What is required ->
Report each line of the entries below that has the word "computed" in it.

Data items
══════════════════════════════

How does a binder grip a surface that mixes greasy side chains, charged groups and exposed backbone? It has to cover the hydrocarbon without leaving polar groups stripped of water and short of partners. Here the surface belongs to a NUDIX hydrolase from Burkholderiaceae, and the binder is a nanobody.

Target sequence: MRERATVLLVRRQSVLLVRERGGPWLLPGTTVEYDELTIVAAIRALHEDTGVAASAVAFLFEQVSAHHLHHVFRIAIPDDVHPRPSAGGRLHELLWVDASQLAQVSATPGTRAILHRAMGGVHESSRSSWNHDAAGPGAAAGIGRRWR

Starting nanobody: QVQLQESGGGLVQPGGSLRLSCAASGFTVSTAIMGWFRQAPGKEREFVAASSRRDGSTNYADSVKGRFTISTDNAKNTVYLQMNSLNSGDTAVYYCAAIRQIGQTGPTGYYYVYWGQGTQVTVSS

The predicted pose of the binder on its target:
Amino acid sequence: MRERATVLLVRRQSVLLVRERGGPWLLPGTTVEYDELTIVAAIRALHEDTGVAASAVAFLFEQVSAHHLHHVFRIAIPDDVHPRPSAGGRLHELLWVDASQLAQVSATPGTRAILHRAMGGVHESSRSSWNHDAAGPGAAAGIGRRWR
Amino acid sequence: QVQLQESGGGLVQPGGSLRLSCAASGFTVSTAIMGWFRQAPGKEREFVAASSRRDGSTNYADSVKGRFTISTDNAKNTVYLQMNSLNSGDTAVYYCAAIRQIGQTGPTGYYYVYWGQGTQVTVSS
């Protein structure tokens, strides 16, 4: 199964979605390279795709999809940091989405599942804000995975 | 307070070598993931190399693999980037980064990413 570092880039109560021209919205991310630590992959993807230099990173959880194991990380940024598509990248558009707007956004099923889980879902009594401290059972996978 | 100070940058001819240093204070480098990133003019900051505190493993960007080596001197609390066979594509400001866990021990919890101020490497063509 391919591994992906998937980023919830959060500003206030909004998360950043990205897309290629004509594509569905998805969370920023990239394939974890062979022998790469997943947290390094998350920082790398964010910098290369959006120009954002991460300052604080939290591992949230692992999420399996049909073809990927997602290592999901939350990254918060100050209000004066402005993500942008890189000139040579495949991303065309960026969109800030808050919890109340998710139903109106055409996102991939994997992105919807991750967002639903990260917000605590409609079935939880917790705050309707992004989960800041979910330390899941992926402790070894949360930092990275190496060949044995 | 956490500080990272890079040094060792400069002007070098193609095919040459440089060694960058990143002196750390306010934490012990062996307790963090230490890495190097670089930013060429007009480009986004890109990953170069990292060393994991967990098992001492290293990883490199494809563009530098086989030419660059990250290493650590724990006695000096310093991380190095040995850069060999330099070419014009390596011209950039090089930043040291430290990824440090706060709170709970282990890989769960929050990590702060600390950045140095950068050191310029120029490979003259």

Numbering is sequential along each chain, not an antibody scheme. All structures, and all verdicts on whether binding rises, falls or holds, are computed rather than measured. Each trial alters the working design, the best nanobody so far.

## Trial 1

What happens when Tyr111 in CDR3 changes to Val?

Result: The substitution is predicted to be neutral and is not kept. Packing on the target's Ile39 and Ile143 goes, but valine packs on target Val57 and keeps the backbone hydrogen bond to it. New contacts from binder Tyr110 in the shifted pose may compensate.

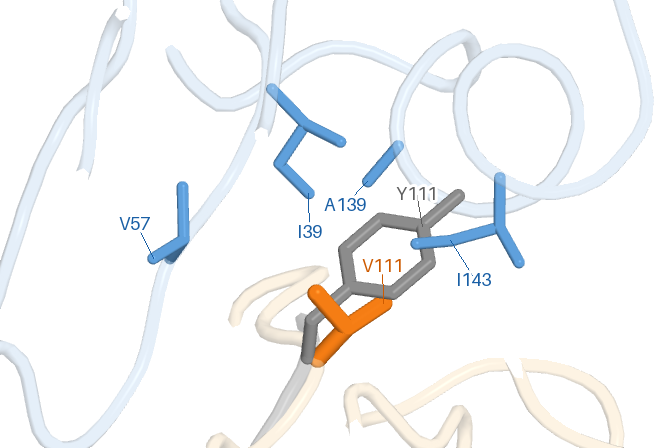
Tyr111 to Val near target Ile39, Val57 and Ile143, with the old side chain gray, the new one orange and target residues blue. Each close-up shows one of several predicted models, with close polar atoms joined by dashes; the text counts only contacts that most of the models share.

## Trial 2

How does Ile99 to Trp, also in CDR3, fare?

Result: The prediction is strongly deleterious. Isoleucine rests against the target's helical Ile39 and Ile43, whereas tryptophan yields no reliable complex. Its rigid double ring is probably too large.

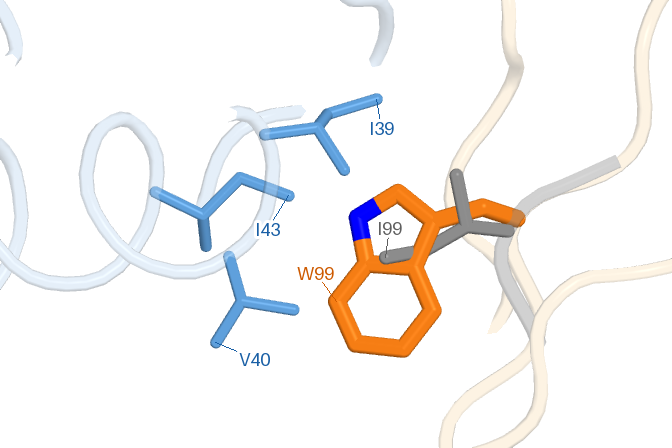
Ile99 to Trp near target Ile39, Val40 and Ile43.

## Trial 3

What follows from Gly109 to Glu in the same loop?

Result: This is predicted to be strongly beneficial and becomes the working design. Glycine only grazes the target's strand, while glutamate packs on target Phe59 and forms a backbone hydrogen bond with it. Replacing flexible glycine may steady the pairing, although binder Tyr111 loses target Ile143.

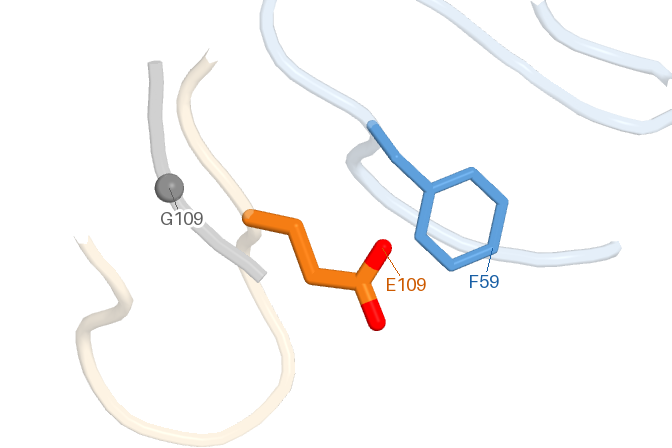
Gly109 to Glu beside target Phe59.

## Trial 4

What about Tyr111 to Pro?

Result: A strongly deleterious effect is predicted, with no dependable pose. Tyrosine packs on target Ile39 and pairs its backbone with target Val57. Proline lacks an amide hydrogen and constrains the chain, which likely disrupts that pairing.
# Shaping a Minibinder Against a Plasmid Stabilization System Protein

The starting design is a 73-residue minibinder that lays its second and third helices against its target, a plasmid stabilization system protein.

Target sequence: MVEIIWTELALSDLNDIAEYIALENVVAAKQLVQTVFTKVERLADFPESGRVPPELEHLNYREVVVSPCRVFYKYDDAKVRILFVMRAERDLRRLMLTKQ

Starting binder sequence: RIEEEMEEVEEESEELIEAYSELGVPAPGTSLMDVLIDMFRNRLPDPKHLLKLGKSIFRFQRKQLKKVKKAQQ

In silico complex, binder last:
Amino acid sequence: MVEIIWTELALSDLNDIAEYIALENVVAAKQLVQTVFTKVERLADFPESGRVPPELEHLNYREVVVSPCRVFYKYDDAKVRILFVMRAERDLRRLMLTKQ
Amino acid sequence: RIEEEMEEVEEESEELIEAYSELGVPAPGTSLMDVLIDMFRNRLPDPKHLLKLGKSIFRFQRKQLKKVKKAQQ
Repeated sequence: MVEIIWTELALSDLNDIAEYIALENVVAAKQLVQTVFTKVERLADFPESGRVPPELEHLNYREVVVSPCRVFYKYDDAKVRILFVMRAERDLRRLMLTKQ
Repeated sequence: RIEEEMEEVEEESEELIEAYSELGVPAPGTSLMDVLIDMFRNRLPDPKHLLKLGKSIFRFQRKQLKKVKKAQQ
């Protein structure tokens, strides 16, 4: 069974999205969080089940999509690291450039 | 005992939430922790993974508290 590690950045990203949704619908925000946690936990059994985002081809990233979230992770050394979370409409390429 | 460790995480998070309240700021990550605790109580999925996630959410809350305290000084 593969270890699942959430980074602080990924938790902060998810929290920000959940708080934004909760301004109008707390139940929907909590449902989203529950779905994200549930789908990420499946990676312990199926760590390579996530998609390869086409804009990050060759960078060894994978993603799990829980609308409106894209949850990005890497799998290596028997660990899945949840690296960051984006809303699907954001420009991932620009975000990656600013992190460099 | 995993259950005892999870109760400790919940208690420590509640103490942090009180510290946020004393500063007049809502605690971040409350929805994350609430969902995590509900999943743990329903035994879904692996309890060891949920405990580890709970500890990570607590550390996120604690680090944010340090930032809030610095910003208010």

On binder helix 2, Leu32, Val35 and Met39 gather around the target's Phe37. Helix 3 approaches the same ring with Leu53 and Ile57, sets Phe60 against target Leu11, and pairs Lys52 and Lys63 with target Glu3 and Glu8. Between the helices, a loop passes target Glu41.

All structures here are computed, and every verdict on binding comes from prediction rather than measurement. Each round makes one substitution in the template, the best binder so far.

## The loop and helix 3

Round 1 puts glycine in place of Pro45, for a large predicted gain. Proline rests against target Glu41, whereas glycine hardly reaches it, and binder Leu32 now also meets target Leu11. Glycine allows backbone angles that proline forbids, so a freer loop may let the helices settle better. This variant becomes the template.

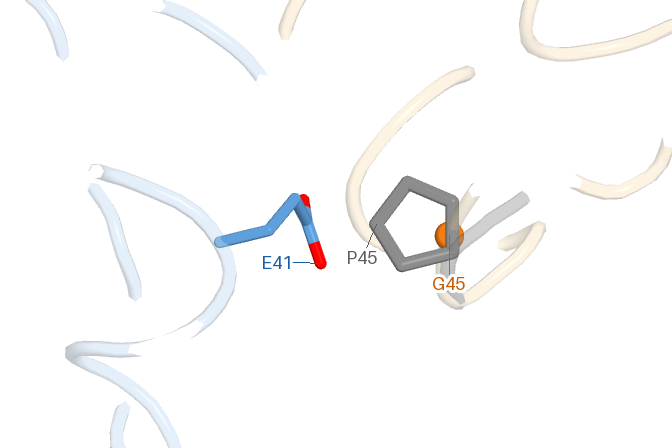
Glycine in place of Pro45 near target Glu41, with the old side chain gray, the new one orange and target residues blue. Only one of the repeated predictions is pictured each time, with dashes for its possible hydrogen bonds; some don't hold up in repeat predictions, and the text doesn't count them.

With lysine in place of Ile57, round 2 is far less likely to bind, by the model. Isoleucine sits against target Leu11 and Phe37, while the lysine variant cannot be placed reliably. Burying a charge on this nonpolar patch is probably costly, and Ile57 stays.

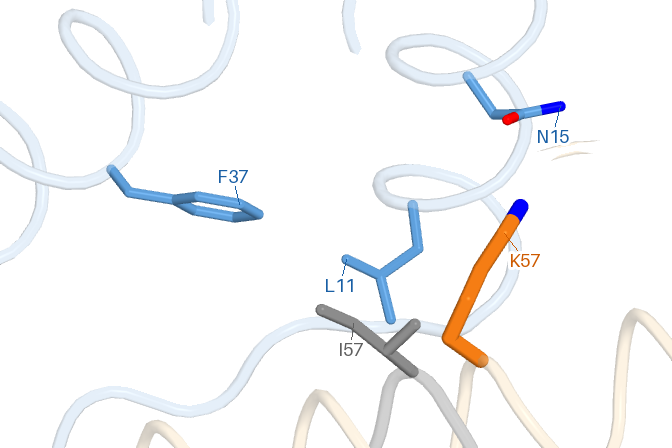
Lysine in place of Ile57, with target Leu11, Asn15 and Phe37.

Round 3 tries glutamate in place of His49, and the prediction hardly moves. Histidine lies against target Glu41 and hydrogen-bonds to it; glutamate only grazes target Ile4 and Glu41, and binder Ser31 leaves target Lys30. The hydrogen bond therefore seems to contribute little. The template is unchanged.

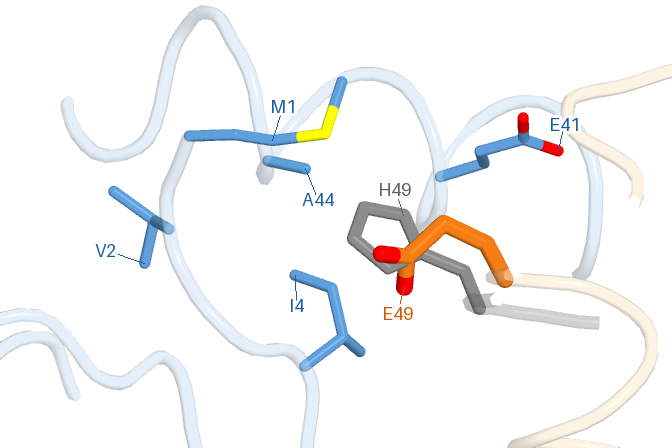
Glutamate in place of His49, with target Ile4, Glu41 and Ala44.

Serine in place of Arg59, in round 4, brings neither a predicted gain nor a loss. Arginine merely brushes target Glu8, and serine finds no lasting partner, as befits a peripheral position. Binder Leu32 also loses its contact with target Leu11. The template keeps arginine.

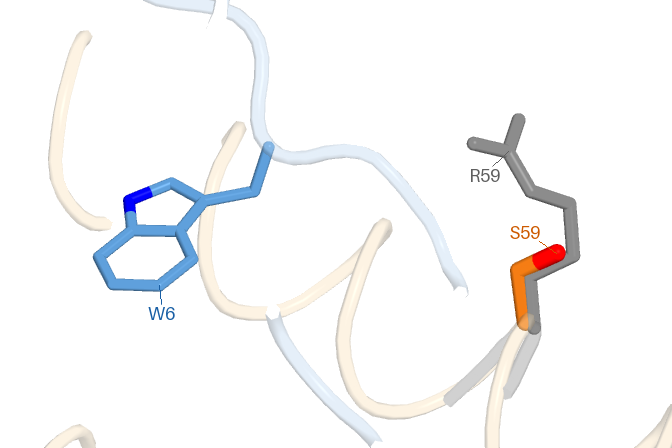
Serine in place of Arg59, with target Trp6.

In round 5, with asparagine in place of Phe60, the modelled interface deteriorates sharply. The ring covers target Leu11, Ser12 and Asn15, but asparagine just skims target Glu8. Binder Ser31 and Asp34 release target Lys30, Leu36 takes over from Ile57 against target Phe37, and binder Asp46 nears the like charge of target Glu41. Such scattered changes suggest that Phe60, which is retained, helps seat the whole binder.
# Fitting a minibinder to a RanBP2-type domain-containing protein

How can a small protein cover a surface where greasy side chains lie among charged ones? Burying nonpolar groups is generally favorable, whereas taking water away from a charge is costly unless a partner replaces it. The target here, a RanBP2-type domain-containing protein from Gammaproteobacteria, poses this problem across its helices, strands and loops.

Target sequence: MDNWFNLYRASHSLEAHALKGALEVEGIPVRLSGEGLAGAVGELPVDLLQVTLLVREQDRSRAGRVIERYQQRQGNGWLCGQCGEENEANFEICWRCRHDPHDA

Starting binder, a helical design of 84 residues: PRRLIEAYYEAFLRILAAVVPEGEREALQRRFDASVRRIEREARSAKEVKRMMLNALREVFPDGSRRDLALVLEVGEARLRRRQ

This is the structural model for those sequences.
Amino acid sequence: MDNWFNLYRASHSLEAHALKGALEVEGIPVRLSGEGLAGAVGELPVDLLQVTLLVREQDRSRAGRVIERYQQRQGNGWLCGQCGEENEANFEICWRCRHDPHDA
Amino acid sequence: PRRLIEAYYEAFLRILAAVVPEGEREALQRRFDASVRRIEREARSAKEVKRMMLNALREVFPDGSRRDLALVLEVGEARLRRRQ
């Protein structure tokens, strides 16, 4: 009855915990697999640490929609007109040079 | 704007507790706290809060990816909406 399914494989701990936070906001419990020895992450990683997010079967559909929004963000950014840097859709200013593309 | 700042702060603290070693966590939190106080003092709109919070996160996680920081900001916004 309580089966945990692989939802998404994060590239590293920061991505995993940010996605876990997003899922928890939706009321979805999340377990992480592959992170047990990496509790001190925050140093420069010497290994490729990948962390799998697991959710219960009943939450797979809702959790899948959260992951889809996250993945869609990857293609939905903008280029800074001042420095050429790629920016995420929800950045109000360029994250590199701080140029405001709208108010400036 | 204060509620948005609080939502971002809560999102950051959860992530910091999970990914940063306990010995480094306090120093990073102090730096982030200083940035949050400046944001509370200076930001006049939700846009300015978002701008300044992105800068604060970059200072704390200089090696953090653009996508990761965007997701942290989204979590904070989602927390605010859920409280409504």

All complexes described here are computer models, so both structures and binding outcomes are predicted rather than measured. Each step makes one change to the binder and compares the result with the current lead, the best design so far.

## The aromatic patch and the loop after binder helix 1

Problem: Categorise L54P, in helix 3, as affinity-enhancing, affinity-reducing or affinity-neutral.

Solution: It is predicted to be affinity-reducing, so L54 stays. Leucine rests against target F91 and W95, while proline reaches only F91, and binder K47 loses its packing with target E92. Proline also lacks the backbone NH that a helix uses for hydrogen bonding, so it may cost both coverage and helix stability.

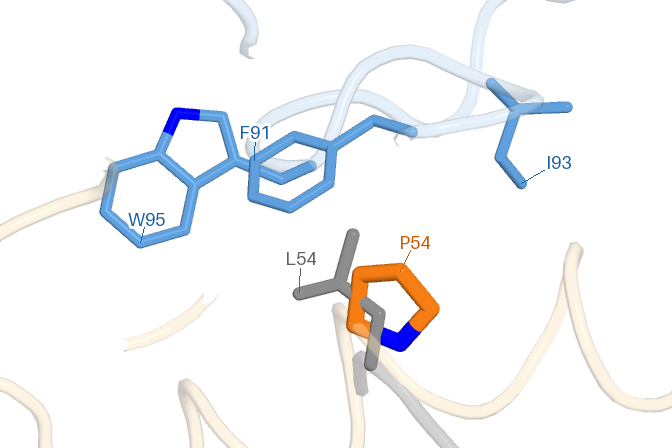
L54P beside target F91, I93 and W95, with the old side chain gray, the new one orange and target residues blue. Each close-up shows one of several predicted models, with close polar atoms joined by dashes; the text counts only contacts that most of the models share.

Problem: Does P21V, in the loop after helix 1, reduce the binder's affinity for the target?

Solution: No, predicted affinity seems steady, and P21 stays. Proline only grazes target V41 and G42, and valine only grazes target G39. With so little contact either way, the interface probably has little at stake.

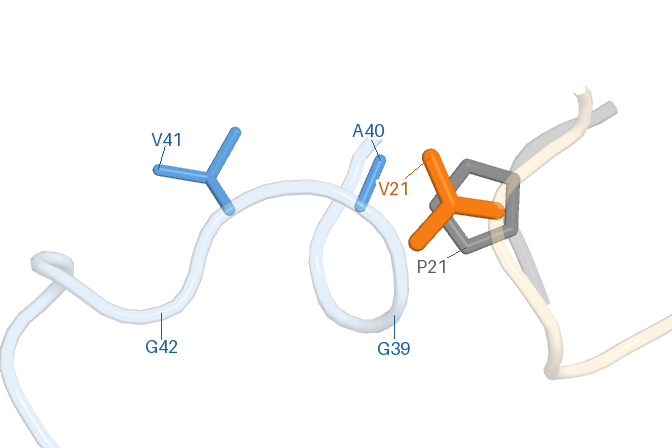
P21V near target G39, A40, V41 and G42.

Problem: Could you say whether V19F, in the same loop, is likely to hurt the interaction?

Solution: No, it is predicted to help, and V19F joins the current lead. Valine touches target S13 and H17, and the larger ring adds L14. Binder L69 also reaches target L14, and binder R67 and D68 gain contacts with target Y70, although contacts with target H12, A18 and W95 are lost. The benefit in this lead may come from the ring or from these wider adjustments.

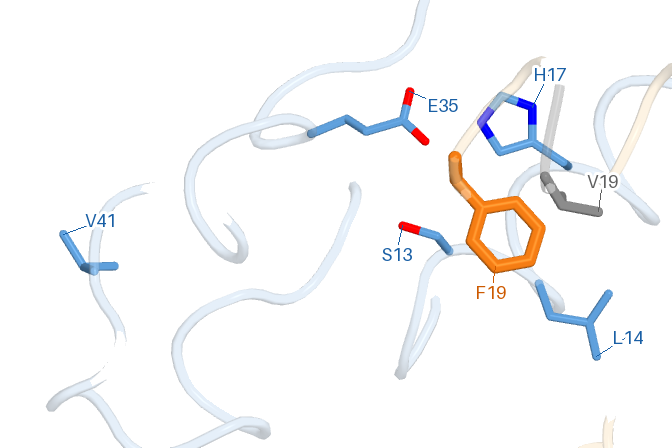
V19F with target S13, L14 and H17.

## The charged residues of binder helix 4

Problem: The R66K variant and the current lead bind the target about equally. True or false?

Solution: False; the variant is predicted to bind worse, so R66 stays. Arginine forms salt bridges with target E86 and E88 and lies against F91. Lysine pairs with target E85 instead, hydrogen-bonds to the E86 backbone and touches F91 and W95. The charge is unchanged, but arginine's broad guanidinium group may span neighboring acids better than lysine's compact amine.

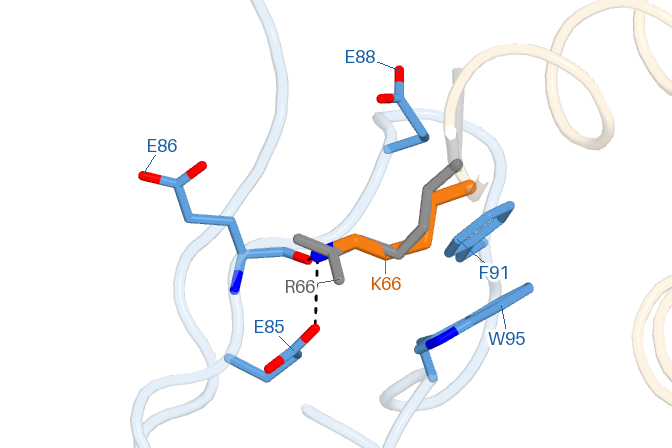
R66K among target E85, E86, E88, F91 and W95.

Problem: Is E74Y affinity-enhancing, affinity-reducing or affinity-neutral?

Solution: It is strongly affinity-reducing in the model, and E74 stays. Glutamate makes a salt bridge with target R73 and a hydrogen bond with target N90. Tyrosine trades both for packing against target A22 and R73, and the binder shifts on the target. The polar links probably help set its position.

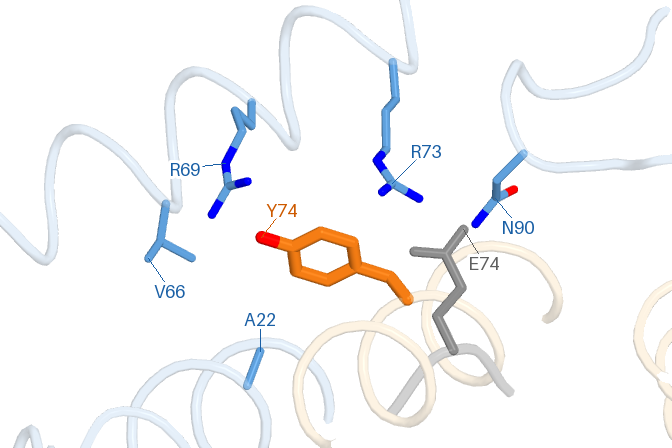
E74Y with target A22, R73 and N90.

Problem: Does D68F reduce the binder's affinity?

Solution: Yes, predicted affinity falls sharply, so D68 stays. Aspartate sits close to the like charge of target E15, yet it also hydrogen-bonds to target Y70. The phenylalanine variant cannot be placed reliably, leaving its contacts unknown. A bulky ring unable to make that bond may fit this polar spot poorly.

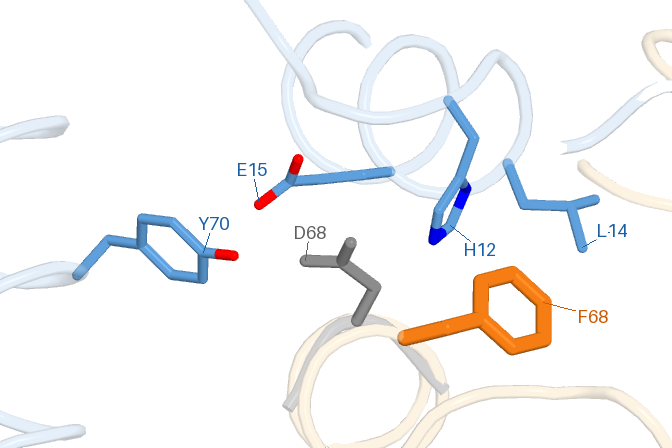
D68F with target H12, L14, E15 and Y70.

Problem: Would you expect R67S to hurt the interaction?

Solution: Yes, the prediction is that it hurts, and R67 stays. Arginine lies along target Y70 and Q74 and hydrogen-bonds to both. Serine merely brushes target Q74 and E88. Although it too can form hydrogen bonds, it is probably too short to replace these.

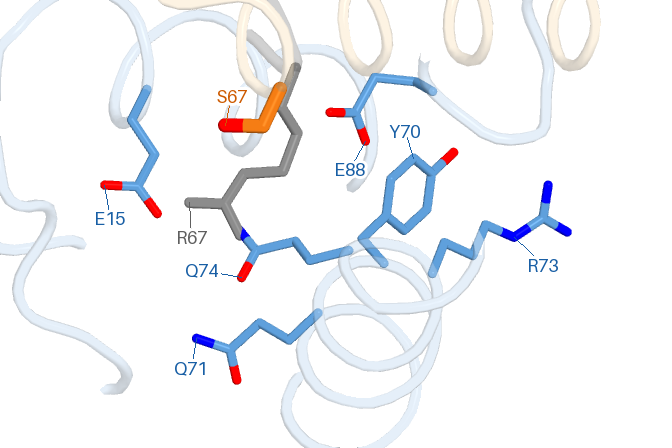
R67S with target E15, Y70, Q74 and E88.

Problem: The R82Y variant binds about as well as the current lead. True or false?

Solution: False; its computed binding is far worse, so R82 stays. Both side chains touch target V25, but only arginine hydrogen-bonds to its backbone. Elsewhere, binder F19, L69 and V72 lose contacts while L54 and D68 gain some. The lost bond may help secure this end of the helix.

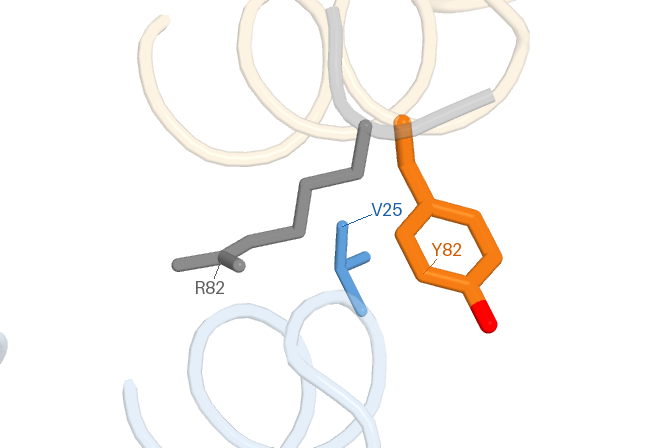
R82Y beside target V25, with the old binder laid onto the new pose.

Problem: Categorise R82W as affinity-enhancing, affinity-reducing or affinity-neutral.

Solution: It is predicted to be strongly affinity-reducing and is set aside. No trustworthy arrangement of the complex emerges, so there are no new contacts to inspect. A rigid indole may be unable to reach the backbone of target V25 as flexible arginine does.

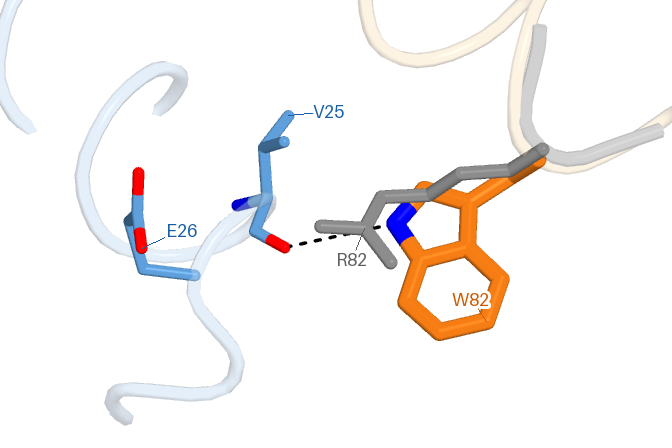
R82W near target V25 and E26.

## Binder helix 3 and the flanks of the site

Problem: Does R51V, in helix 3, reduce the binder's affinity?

══════════════════════════════

Answer box ->
Numbering is sequential along each chain, not an antibody scheme. All structures, and all verdicts on whether binding rises, falls or holds, are computed rather than measured. Each trial alters the working design, the best nanobody so far.
All structures here are computed, and every verdict on binding comes from prediction rather than measurement. Each round makes one substitution in the template, the best binder so far.
Solution: False; its computed binding is far worse, so R82 stays. Both side chains touch target V25, but only arginine hydrogen-bonds to its backbone. Elsewhere, binder F19, L69 and V72 lose contacts while L54 and D68 gain some. The lost bond may help secure this end of the helix.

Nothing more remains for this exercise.